• _Task item_
In the records below, reproduce exactly the lines from the one containing "## Mutant 11: P53M" through the one containing "## Mutant 12: V46I", both included, and omit the pictures.

• _Task input_
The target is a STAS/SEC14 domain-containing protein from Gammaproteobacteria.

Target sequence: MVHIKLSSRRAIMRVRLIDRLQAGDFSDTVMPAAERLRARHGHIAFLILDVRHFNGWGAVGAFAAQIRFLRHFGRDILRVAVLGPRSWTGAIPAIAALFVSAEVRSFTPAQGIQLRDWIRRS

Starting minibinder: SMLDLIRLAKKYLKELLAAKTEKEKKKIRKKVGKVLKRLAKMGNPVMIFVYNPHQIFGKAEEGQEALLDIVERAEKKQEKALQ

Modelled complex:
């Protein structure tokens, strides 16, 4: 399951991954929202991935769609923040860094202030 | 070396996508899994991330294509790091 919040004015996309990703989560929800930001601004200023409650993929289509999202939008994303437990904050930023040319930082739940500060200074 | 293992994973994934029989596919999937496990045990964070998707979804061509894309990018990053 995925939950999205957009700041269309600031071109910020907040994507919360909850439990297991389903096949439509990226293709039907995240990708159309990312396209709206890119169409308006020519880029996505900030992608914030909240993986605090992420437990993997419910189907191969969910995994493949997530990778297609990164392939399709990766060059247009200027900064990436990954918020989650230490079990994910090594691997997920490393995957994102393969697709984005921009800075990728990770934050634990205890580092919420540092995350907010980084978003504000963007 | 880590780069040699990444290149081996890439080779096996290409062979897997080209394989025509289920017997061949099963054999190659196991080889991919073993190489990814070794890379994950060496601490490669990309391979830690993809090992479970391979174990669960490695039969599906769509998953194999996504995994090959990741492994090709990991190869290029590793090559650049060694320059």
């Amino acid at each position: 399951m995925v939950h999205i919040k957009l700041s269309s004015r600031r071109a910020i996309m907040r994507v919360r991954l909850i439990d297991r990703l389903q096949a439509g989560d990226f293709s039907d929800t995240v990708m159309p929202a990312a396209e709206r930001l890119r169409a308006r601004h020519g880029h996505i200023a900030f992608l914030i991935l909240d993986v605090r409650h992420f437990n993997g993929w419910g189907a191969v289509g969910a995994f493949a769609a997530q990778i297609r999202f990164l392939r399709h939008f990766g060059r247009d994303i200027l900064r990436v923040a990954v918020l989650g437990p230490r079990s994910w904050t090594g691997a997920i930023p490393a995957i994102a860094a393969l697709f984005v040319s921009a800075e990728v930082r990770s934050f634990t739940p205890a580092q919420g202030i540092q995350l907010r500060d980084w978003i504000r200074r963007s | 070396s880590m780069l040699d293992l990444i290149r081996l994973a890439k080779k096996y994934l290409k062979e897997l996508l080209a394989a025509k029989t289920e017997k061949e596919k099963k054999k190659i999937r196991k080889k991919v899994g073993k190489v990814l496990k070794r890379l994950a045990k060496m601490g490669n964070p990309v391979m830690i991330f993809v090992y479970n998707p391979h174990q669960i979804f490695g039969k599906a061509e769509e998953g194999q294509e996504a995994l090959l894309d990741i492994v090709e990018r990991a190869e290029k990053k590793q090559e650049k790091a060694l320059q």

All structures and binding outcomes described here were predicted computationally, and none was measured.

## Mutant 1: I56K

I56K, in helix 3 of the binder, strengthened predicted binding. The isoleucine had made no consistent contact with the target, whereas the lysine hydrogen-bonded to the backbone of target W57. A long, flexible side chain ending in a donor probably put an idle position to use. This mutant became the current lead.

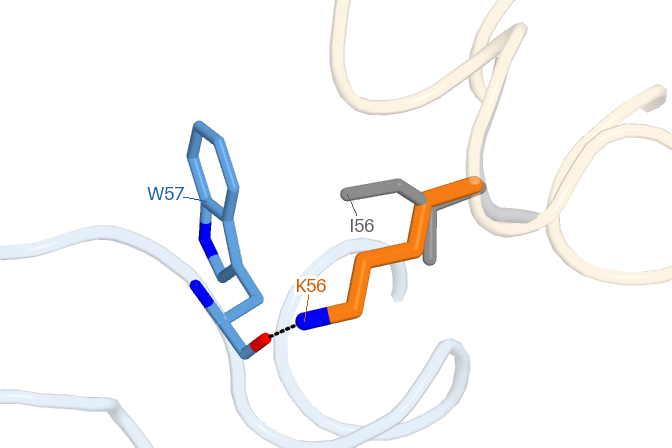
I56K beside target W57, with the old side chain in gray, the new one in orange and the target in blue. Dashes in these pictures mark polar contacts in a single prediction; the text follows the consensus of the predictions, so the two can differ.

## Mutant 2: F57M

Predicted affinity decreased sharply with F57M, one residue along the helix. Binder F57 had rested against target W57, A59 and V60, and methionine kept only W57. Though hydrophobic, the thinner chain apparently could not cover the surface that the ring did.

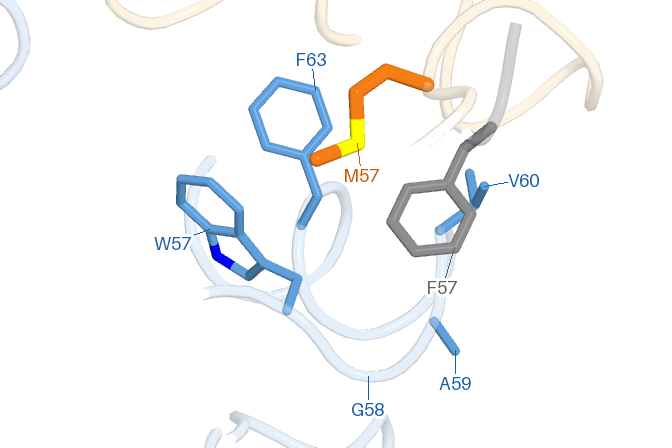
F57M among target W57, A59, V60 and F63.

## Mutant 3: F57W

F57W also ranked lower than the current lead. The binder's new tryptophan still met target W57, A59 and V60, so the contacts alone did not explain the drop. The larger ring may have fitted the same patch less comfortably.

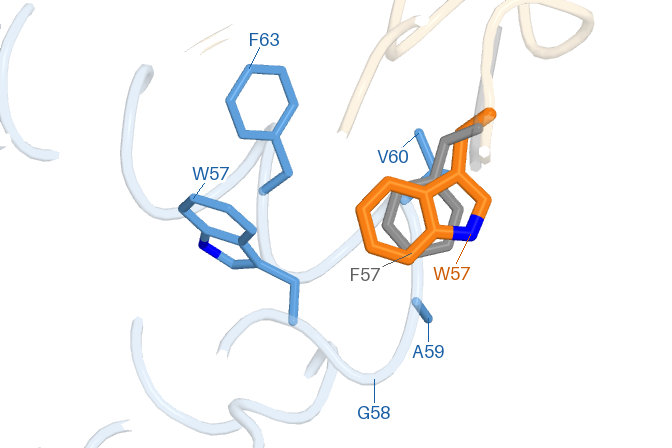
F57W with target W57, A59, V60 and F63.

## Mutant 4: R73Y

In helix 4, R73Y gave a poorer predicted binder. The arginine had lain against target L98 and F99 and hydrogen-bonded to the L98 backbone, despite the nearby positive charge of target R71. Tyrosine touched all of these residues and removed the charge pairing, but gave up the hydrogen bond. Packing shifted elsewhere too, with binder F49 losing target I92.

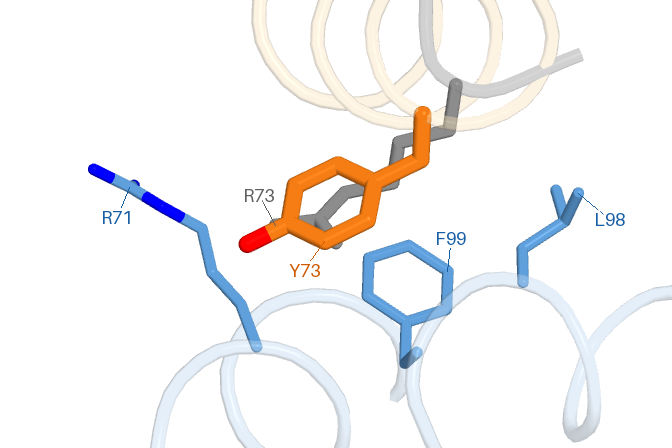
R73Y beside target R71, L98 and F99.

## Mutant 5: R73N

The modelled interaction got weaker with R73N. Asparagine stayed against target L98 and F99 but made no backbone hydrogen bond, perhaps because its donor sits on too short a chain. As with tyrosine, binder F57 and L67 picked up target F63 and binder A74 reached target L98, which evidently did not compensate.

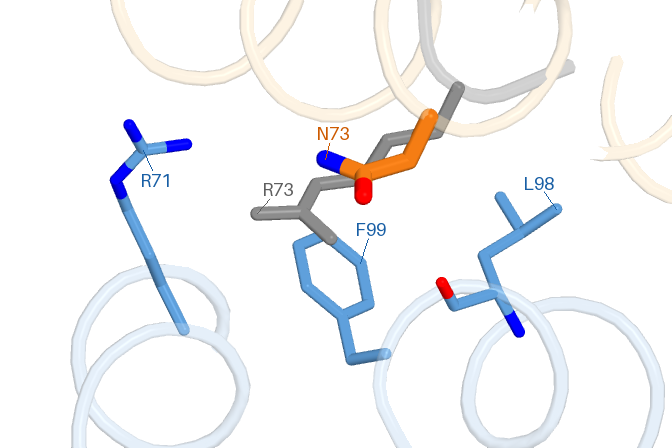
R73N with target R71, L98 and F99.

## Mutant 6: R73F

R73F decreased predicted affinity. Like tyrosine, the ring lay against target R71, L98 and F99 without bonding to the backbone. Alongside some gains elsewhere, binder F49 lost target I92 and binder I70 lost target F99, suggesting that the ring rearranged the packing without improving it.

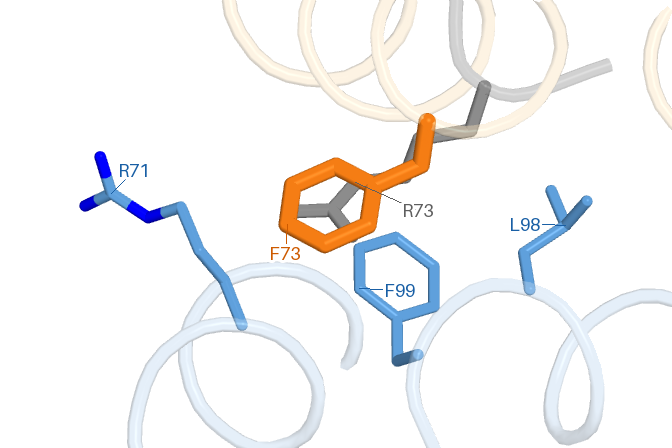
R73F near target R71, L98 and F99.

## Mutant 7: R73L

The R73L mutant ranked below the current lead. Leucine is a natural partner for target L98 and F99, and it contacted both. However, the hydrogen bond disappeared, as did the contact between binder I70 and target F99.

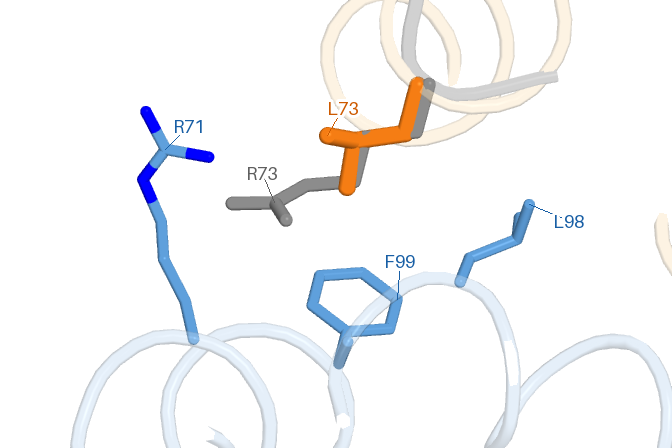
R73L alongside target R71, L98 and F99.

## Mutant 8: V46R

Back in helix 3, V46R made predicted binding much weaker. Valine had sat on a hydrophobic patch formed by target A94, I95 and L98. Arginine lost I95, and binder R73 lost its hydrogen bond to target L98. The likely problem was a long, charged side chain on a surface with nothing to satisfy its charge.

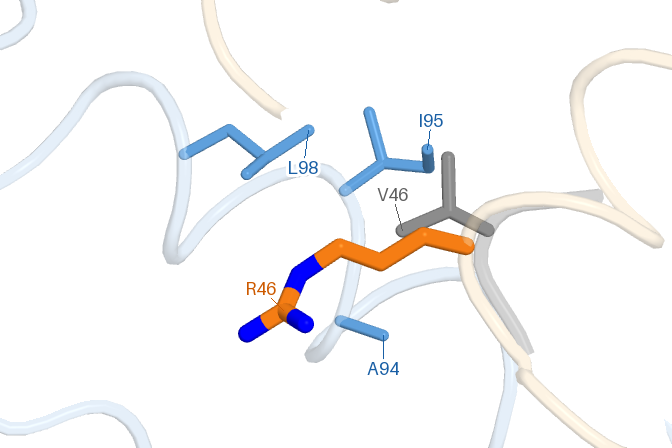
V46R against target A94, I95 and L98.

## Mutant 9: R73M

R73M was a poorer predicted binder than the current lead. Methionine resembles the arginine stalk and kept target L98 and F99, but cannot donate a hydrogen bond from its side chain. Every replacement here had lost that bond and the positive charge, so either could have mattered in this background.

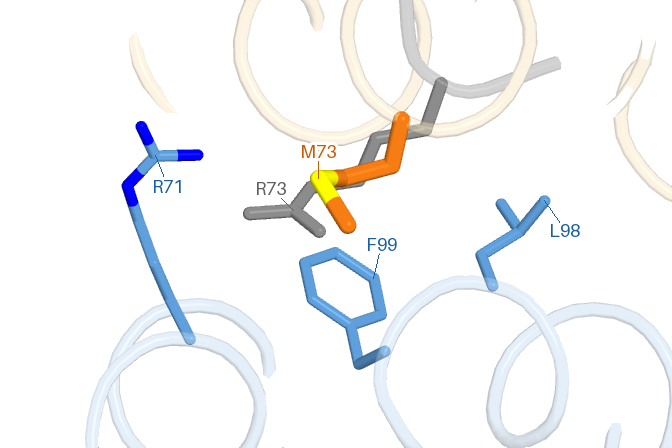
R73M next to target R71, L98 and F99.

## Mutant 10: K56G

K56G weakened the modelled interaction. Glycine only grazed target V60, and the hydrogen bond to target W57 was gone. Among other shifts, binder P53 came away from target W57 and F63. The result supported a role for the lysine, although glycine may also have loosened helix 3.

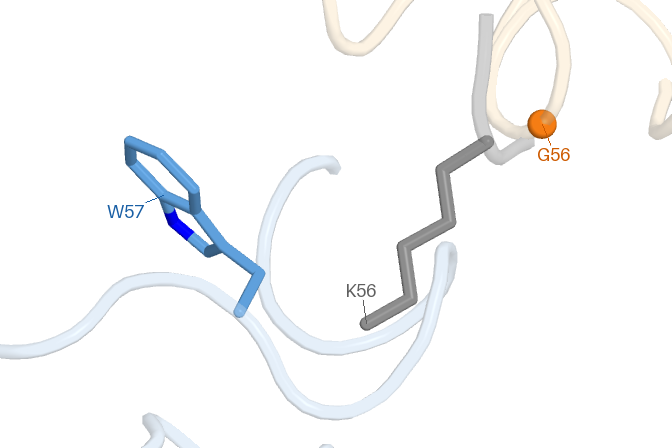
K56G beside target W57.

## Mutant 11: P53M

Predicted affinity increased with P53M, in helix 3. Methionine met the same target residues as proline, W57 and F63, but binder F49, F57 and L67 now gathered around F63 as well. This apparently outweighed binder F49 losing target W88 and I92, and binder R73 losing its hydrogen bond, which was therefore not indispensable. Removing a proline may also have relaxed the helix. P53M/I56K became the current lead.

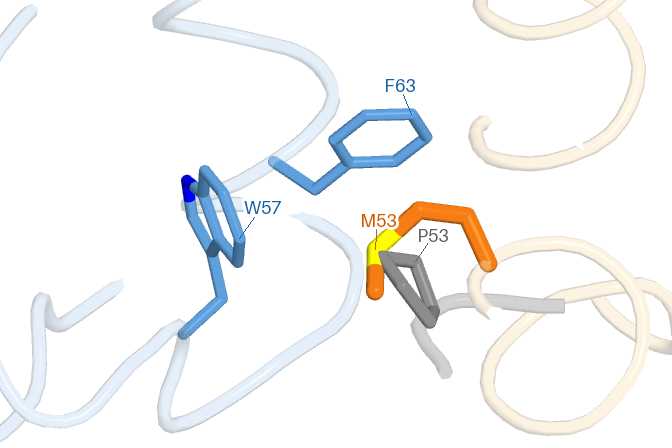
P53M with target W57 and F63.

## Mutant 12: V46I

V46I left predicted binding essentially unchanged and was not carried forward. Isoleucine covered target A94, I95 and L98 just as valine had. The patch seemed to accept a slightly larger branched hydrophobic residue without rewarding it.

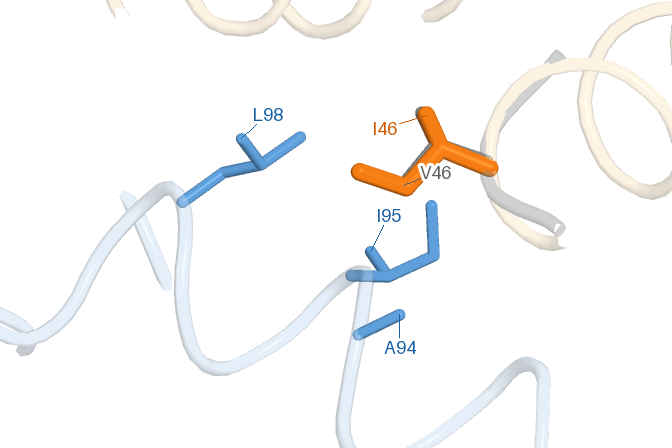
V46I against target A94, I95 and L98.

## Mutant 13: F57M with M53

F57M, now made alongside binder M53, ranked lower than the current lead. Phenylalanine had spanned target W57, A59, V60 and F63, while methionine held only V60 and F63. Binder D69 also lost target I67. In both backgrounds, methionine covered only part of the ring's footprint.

• _Answer section_
## Mutant 11: P53M

Predicted affinity increased with P53M, in helix 3. Methionine met the same target residues as proline, W57 and F63, but binder F49, F57 and L67 now gathered around F63 as well. This apparently outweighed binder F49 losing target W88 and I92, and binder R73 losing its hydrogen bond, which was therefore not indispensable. Removing a proline may also have relaxed the helix. P53M/I56K became the current lead.

P53M with target W57 and F63.

## Mutant 12: V46I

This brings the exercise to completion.